The following was authored by a concerned Canadian Sikh academic, who wrote under the condition of anonymity, in rebuttal to Jonathan Kay’s piece, entitled “Why are some Canadian Sikhs expressing solidarity with an unrepentant terrorist?“
There are many questions surrounding the stay of execution of of Balwant Singh Rajoana, who was sentenced for his involvement in the 1995 assassination of Beant Singh — the former chief minister of Punjab who spear headed the genocide against Sikhs in the region. But Rajoana’s sentence has since been stayed.
Beant Singh gave police officers the authority to carry-out extrajudicial executions, targeting and killing civilian Sikhs on the spot. This led to fake “encounter” killings, illegal detention, torture and rape. Beginning in 1984, and continuing until his assassination, an estimated 9,000-30,000 Sikhs were murdered in Punjab. During Beant Singh’s reign, thousands of Sikhs were killed for being “suspicious,” despite claims that there were only approximately 300 armed Nationalist Sikhs. After the death of Beant Singh in 1995, the senseless murders of Sikhs stopped.
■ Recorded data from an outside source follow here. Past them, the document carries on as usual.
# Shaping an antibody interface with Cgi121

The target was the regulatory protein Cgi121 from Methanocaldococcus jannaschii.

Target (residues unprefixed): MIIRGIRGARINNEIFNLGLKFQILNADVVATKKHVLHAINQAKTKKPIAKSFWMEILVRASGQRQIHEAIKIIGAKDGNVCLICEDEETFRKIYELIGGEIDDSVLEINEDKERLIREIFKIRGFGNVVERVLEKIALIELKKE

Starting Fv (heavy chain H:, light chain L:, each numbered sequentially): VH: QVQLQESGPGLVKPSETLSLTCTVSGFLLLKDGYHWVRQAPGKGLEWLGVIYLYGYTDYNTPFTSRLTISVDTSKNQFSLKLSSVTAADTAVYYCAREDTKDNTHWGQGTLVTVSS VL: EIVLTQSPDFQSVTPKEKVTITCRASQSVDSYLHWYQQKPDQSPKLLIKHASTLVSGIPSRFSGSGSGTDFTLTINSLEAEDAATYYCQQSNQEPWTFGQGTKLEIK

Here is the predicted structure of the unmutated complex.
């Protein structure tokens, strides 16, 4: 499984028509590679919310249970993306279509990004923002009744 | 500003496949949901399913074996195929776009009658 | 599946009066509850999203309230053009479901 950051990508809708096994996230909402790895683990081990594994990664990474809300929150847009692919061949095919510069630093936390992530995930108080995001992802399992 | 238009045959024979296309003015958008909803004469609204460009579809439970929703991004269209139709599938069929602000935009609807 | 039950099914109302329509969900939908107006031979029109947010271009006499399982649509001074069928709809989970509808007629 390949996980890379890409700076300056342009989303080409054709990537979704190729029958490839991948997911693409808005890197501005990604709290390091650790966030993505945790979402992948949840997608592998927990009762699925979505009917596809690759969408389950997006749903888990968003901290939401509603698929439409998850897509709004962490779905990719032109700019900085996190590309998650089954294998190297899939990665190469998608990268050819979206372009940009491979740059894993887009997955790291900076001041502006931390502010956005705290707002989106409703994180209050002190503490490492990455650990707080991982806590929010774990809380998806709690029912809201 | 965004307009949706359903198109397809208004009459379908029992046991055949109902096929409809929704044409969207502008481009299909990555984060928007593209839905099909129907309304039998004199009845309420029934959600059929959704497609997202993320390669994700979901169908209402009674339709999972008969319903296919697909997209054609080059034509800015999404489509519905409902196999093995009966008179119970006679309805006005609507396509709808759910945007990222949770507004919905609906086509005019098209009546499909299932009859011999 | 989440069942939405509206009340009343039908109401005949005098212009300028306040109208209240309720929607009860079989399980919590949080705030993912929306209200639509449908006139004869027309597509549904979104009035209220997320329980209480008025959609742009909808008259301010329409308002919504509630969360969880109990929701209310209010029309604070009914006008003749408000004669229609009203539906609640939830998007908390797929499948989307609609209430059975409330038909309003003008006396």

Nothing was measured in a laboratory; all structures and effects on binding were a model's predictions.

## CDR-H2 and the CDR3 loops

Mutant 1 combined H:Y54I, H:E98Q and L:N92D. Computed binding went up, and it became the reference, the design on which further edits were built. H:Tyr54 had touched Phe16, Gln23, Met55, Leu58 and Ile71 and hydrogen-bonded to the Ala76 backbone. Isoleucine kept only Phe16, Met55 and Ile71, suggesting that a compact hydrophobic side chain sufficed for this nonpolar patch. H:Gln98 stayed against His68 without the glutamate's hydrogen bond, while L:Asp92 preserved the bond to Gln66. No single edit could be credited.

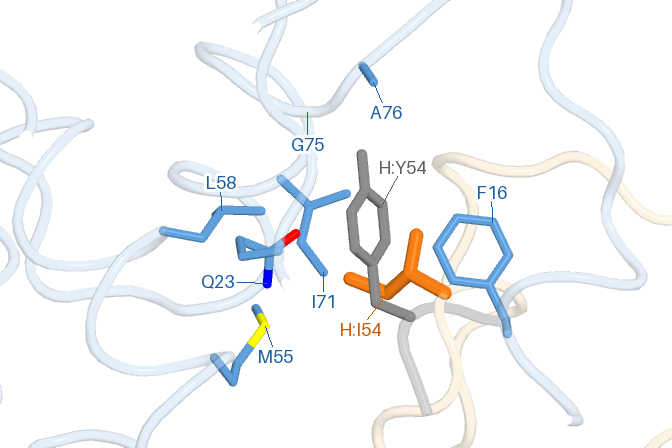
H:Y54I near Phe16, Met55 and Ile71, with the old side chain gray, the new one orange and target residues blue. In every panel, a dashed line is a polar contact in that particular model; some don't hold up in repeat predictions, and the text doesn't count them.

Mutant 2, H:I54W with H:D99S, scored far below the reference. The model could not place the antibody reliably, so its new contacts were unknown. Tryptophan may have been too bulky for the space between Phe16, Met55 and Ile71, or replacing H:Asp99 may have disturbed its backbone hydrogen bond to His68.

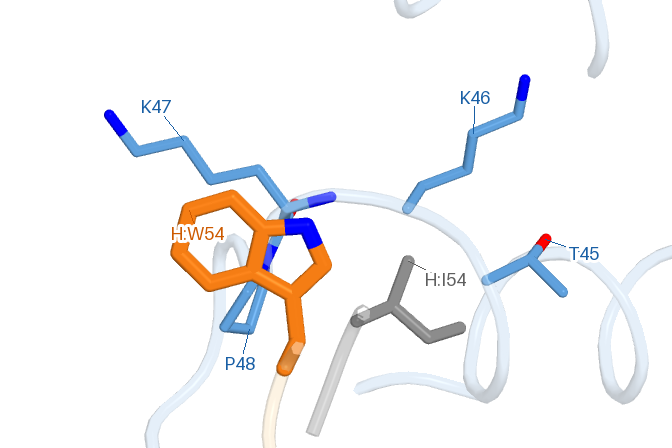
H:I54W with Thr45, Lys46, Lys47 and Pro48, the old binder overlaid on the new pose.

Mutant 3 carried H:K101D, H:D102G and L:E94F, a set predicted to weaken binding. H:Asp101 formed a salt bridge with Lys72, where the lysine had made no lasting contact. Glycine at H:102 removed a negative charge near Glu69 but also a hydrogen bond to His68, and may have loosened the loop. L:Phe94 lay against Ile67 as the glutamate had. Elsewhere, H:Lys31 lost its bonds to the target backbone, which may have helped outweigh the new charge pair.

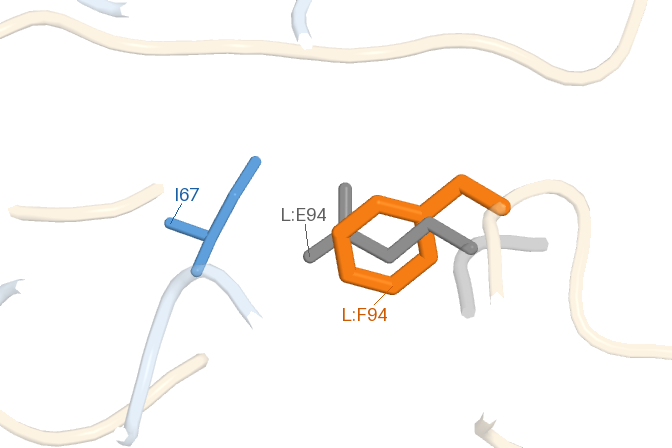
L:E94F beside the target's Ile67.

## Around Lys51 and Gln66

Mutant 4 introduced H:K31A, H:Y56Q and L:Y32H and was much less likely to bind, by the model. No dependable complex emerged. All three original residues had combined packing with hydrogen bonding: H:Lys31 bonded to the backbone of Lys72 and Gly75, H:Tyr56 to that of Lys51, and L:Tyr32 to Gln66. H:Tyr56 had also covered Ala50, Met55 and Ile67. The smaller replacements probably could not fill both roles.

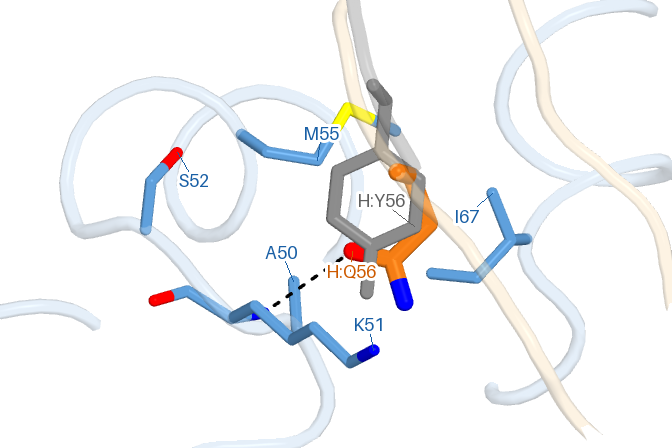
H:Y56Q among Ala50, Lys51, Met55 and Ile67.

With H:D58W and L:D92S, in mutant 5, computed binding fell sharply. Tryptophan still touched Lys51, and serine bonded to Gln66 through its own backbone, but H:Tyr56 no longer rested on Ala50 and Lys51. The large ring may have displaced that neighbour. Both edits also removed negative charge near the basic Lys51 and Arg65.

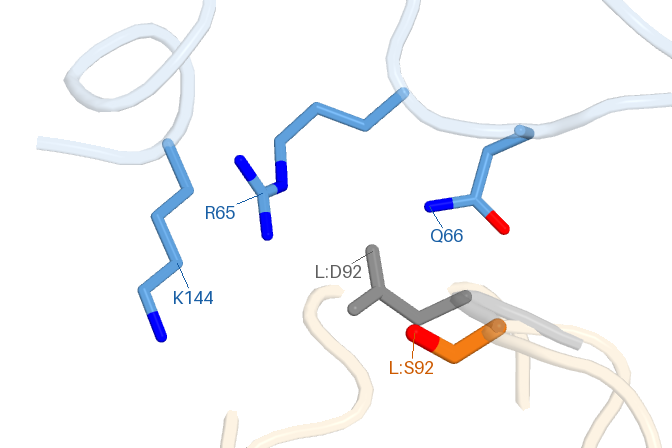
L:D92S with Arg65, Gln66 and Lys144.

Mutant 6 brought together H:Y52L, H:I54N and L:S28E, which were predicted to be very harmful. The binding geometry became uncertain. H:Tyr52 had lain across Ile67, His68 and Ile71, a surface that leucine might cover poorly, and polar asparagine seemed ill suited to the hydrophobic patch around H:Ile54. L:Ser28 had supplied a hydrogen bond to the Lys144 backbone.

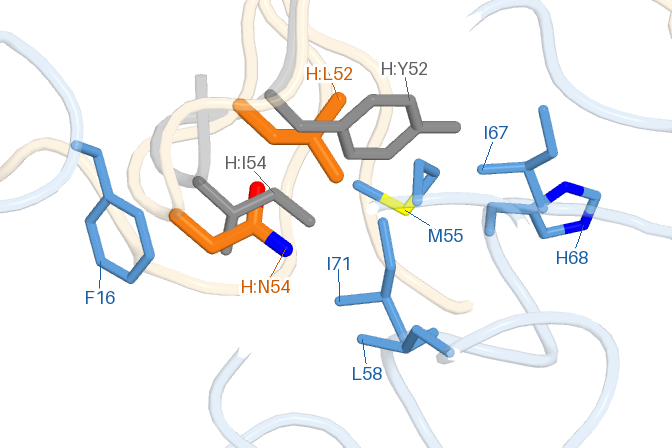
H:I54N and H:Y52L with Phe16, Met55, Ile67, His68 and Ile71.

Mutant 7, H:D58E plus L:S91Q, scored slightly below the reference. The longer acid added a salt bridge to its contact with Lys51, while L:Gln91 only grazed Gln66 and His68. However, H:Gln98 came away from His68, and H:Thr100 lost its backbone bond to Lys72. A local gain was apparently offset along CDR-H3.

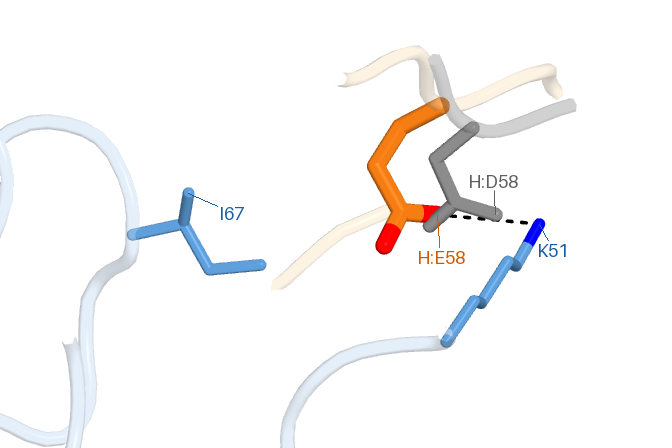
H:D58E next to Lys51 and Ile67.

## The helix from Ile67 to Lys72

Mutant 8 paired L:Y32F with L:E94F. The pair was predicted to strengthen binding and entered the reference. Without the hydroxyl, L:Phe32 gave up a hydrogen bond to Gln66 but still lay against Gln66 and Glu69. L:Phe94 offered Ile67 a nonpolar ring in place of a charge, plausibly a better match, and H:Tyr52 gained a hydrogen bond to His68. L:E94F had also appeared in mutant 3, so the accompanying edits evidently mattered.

Why is the Sikh population displaying insurmountable support and rallying to stop the execution of Rajoana, who many consider a terrorist? The fact of the matter is that Sikhs do not support terrorists or terrorism, but are looking for equal treatment and justice in the so-called secular democracy known as India.
Sikhs and Muslims are minorities in India and are often jailed without a court hearing, not allowed to fight their cases, given more severe penalties than their non-Sikh inmates, and given longer jail terms and intentionally delayed sentences.
In 1984, tens of thousands of Sikhs were killed in riots in Delhi that were believed to be led by accused Indian politicians Kumar and Tytler, but due to “technicalities,” their cases have been stayed. These riots happened almost 30 years ago, but these people are allowed to walk free. In 2003, accused politician Modi, started riots that led to the killings of thousands of Muslims in Gujarat. To this day, he walks free.
The minority Sikhs have long been oppressed by the Indian government. Corruption and discrimination have plagued Rajoana’s case and, as a result, there has been an outcry for justice. It is often said that there is no justice for Sikh prisoners in India. By displaying their support for Rajoana, Sikhs are expressing their desire that a single standard be applied to all people in India. Rajoana has always accepted responsibility for his crime and refused an appeal. He accepts the death penalty. People are simply arguing that the government should not hang Rajoana, until they hang other people who have committed similar crimes — to show the same commitment to human rights and the rule of law when the Indian state, its forces, its bureaucrats and its politicians commit heinous crimes against humanity.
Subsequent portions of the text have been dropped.